如果真的不能产下后代,那就背离了他的初衷,基本上没必要再继续下去了。
就因为这样张修才有了一种天塌了的感觉,所以,他这些年忙活了个什么,他受的罪又算什么。
对张修的提问,刘晋不置可否,驴和马好歹还能有个结果,至于其它的家禽牲畜,算了,你不如还是考虑考虑造反这个更有前途的事情吧。
“哈哈!错了,错了!哈哈哈哈!”
见刘晋默认,张修笑了,笑的有些癫狂,他的所作所为,他的理想抱负,在这一刻,仿佛全都成了笑话。
他众叛亲离,他臭名昭彰,结果,什么也没有换来。
“其实张道长的方向虽然错了,但思路却没问题,还是有可取之处的。”
刘晋神情严肃的看着张修,这种敢于打破世俗观念的先驱者可不好找,他们身上有着无限的可能,刘晋不介意在后面推他一下。
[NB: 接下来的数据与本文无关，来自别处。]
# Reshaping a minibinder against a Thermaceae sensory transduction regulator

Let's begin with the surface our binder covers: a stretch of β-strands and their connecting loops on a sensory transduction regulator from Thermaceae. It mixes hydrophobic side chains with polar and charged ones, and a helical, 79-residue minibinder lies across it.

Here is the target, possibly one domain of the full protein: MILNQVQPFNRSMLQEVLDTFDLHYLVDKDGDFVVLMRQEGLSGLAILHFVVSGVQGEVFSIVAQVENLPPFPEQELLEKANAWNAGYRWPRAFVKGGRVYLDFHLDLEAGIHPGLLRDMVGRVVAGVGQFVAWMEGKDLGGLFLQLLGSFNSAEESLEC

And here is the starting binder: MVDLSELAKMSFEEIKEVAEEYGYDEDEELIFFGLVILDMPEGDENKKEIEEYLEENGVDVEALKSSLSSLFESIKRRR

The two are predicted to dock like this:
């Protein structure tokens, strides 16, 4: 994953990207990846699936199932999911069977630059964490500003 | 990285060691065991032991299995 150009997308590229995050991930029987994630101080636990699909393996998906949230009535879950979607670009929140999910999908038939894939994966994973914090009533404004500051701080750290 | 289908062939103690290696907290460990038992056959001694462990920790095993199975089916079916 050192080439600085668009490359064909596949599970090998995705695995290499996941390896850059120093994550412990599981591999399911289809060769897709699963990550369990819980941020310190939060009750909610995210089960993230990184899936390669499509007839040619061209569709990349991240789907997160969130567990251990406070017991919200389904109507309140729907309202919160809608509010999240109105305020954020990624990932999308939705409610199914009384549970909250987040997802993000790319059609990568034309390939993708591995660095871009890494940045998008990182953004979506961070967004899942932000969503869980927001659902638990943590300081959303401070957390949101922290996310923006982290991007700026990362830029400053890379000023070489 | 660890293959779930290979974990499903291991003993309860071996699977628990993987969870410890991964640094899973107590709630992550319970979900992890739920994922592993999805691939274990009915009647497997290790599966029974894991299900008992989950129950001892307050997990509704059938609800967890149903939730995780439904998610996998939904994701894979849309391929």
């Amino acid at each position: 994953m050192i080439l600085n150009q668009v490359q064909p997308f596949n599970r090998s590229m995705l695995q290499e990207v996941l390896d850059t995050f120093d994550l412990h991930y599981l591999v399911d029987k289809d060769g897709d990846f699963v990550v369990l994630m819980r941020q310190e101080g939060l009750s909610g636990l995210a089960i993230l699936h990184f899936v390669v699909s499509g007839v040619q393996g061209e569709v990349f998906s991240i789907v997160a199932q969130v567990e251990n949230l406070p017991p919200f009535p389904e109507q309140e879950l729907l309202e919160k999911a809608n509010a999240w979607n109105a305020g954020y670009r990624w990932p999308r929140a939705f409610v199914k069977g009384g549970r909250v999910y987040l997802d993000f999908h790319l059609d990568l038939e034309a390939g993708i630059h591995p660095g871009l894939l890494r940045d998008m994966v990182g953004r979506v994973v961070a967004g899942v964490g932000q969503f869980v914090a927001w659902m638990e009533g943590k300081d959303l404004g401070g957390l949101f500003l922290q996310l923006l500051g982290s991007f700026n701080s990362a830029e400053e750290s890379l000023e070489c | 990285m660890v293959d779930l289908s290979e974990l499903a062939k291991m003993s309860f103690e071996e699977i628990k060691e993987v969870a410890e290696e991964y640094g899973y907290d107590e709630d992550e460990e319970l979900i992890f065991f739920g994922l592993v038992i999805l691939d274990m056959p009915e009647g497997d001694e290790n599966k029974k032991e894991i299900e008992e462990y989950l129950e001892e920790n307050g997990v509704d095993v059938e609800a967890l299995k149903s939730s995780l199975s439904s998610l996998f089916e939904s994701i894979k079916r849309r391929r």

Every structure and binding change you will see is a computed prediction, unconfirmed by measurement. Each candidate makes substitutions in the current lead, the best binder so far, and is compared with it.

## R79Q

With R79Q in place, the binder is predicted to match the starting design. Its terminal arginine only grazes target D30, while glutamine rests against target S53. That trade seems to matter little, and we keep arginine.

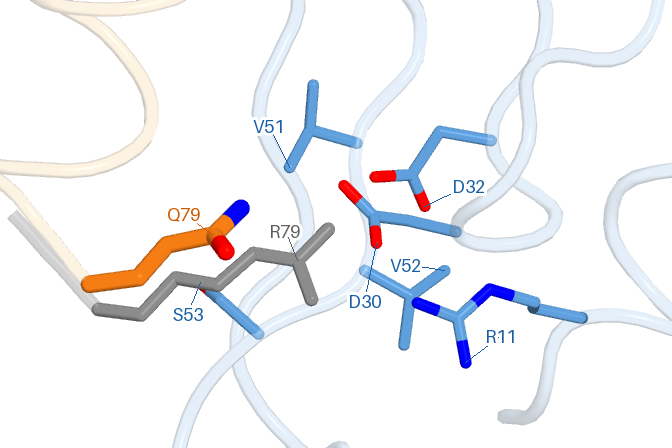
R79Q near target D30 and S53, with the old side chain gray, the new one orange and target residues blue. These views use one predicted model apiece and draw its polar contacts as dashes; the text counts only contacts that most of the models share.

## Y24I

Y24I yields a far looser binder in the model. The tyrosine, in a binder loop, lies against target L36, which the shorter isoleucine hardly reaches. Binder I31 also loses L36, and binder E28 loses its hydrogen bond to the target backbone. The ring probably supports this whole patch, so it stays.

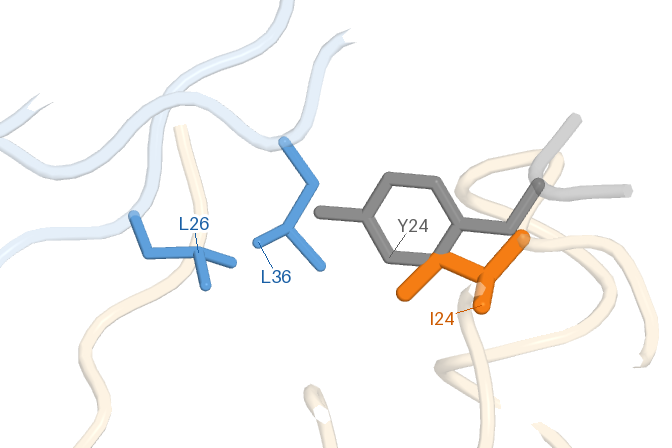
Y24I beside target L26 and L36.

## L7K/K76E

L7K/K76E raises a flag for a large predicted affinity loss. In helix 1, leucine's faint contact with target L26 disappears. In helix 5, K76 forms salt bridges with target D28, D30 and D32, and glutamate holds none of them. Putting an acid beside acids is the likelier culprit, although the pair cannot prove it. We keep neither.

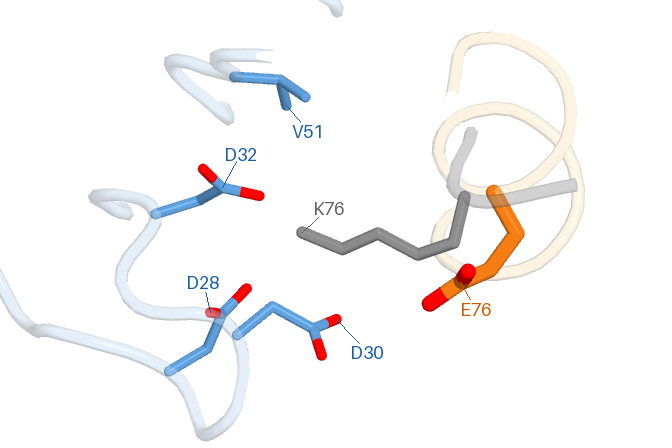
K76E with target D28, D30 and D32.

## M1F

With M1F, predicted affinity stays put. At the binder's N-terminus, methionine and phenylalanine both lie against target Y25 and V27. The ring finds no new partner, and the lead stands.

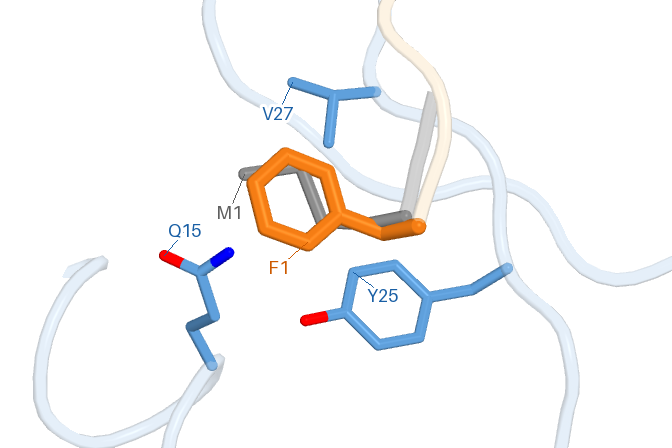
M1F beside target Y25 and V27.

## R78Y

张修的笑声一顿,扭头看了看刘晋郑重的神色,明白人家确实不是在笑话自己。
“还请贤侄教我。”张修直接躬身一礼,眼里充斥着执着和渴望。
刘晋点点头,是块搞学术研究的料子,起码态度很端正,于是继续指点张修:
“不同物种之间不会有什么好的结果,那如果是同一个物种呢?”
张修眨眨眼,听君一席话,如同听废话。
鸡生鸡,鸭生鸭,从来就没变过。
所以,我躺着就对了呗,还折腾个鬼啊,你故意的吧。
见张修神色,刘晋知道他没明白自己的意思。
“人和人是不同的,有汉人、有羌人、有西域人、有匈奴人……”
“同理,鸡和鸡也是不同的,鸭和鸭也是不同的,猪和猪也是不同的,水稻和水稻也是不同的,野生的和家养的,也照样有所不同。”
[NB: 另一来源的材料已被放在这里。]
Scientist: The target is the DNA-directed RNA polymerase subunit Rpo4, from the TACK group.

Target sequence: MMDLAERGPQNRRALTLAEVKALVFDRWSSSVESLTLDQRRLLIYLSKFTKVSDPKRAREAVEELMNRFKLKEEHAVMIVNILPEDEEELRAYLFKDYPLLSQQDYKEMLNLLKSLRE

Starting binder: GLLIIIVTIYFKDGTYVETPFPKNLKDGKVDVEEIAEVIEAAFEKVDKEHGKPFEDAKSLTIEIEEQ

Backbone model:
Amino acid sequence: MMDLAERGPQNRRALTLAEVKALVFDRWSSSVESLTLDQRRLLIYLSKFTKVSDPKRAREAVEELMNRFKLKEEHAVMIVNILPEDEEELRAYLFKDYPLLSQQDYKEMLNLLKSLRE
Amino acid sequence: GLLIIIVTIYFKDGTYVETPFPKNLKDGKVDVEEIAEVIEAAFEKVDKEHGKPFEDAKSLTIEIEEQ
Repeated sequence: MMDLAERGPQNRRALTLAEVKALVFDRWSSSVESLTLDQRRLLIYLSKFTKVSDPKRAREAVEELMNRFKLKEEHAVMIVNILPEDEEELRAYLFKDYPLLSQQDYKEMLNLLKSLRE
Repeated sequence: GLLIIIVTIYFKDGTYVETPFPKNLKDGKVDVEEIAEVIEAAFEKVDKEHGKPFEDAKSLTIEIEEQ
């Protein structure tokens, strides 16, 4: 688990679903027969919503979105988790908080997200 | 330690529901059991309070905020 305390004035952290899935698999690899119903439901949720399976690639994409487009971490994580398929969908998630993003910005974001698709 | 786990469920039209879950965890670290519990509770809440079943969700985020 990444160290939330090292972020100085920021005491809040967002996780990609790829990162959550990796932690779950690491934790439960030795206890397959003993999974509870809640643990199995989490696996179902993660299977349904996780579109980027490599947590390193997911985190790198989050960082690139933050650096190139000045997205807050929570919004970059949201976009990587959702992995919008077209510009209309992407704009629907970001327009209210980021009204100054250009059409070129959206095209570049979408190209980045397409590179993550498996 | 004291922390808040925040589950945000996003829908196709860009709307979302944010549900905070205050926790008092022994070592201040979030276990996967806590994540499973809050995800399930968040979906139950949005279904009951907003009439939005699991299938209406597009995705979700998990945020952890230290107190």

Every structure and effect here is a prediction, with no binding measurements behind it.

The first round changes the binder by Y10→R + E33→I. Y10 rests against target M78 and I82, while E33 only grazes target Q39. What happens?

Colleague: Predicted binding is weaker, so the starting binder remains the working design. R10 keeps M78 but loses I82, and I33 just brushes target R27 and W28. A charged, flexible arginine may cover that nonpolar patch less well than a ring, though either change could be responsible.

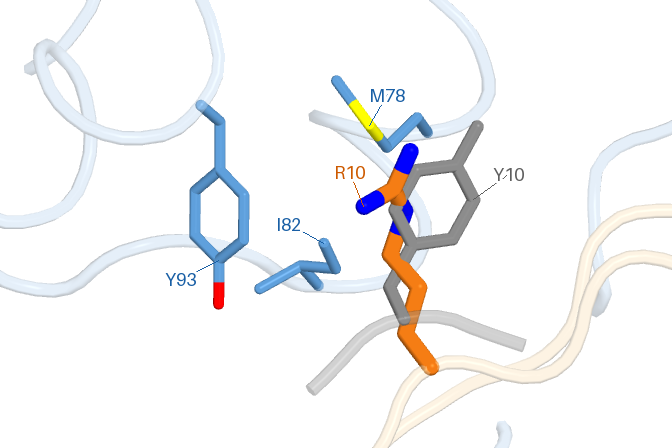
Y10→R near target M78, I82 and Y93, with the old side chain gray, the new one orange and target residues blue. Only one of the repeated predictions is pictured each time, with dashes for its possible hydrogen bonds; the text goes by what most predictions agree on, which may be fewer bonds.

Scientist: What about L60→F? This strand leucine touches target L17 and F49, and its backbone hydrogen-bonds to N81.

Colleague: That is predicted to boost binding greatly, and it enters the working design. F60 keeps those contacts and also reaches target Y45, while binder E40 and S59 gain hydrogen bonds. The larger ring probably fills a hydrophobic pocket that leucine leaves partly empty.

“如果用产量高的鸡和长的快的鸡配对,会不会生出既长得快产量又高的鸡呢?”
“肉多的猪和不容易得病的猪配对,会不会也集合两者长处呢?”
“同样,高产的水稻和耐寒的水稻配对,又会生出什么来呢?”
……
“到时候,挑选其中优质的后代,再进行配对,那将是何等场面。”
刘晋循循善诱,不断给张修灌输着不属于这个时代的东西,当然,大部分也只是个概念,具体的刘晋也不懂。
但这些东西对张修来说,那可是万金不换,因为他找到了自己的路,找到了前进的方向。
张修的眼神越来越亮,越来越亮,虽然还没有开始尝试,但完全具有可行性,他有预感,功成之日,就是他得道之时。
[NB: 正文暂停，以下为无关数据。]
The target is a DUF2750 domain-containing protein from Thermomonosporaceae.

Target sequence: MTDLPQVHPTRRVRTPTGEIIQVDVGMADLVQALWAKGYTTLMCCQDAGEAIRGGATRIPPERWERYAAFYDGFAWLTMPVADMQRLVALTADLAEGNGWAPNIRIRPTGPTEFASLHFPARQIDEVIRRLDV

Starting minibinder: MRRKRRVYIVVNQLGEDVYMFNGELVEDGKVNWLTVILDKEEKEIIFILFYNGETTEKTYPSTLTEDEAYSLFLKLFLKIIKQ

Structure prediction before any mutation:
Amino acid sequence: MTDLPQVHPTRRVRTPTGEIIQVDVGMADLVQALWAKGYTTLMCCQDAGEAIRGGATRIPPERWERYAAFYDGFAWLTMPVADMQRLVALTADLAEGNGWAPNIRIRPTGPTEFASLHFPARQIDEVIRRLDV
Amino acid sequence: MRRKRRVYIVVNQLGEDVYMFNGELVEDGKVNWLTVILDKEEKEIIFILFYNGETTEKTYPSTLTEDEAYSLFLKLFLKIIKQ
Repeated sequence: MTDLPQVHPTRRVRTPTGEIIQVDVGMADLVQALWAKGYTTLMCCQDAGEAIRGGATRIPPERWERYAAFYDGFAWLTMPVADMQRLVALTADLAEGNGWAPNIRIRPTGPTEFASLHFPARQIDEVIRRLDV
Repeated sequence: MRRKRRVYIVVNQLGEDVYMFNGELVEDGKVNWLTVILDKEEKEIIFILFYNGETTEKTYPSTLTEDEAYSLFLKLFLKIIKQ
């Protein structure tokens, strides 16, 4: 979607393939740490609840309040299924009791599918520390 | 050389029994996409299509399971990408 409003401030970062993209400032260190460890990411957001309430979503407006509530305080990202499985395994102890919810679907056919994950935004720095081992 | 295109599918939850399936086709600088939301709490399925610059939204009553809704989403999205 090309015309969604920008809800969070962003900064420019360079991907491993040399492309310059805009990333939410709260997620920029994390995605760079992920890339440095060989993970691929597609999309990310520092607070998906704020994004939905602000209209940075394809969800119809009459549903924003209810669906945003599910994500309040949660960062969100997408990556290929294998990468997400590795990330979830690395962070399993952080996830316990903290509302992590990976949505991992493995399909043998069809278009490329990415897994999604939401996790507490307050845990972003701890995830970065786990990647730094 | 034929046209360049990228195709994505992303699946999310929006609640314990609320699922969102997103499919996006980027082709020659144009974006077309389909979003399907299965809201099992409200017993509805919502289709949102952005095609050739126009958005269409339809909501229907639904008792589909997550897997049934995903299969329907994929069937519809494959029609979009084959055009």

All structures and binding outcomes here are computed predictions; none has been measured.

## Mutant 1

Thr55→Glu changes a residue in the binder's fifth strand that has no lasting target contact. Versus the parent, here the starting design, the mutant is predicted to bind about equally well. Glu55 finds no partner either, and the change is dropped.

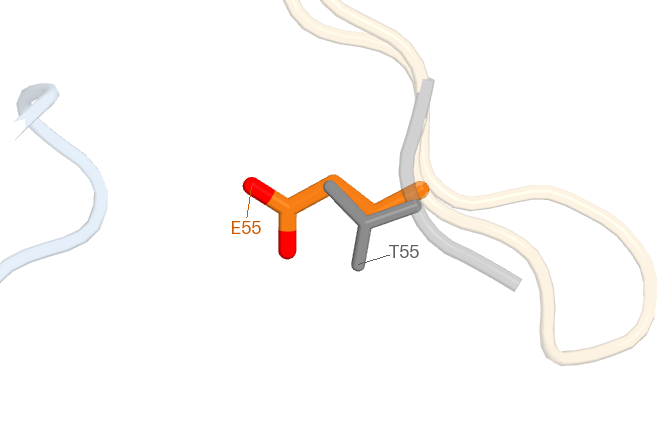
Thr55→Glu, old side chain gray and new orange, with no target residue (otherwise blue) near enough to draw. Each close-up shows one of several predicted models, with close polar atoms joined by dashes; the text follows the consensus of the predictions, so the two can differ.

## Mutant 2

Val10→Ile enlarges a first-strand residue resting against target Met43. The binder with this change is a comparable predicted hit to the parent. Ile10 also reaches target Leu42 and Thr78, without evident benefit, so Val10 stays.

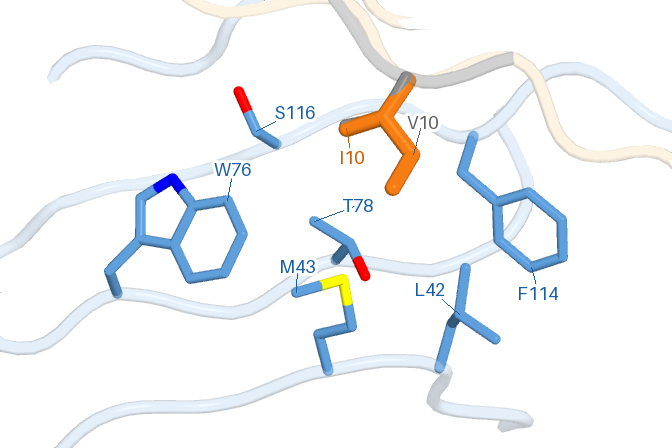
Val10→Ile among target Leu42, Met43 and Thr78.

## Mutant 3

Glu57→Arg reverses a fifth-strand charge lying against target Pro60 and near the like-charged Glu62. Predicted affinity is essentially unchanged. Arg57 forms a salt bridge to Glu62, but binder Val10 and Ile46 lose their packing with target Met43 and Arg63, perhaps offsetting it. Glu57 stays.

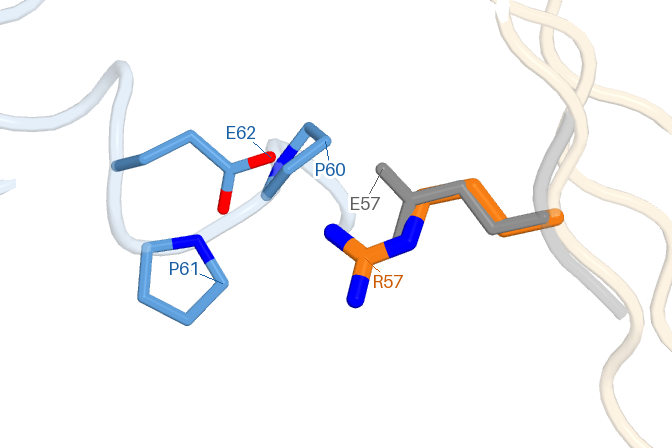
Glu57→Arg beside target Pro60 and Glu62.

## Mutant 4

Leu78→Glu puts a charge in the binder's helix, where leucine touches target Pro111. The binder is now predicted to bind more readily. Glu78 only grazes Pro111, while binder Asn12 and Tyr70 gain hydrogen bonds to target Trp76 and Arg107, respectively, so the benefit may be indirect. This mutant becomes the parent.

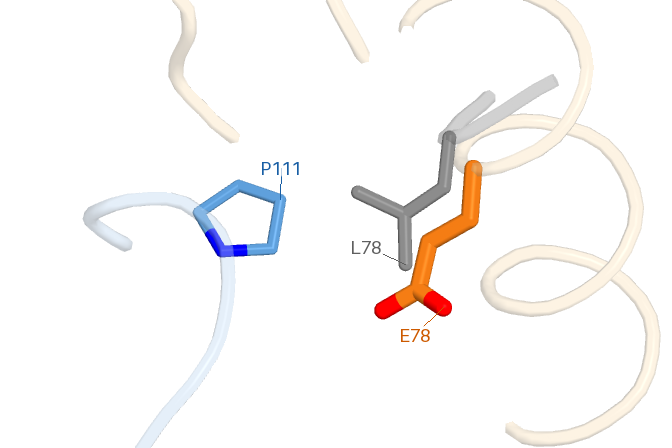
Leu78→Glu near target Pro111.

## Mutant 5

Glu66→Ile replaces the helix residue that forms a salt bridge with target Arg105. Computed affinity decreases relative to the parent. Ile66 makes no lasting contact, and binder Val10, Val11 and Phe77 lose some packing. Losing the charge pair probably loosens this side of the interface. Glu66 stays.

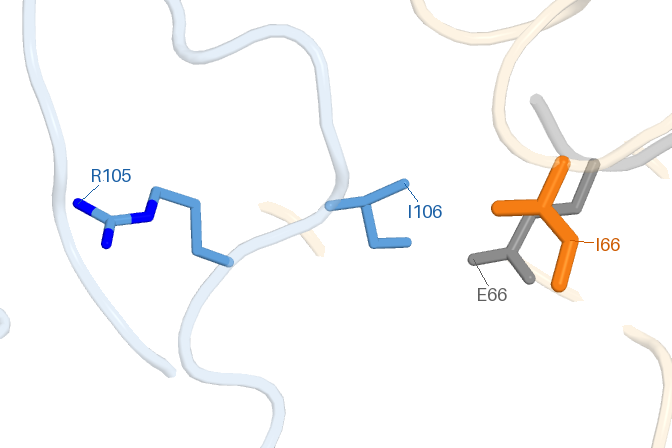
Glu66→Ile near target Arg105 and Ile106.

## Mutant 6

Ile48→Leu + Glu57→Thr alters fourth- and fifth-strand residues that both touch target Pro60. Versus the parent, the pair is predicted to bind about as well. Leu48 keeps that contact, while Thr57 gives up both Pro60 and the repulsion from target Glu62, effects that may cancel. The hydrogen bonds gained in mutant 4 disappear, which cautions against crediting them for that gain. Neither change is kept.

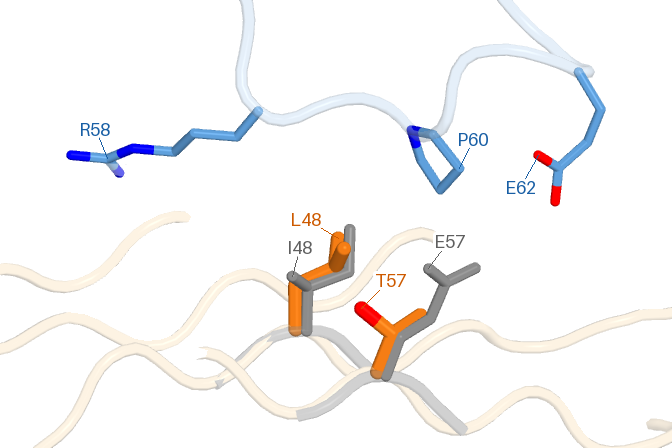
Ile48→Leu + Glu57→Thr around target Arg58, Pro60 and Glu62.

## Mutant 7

“贤侄大才啊!”张修发自内心的感慨,如果照着这条路走下去,那他的梦想将变得有血有肉,不再是虚无缥缈,而是触手可及。
“我也就是说说,至于最后成不成,多久能成,还要看道长自己的造化了。”刘晋先给把丑话说在前头,免得期望越大,失望越大。
“能成,肯定能成,我祖父一辈子求道,我也可以一辈子求道。”
张修双眼闪烁着坚定的光芒,神态中充满了固执和坚决,仿佛已经下定了决心,无论任何困难,都要坚持到底。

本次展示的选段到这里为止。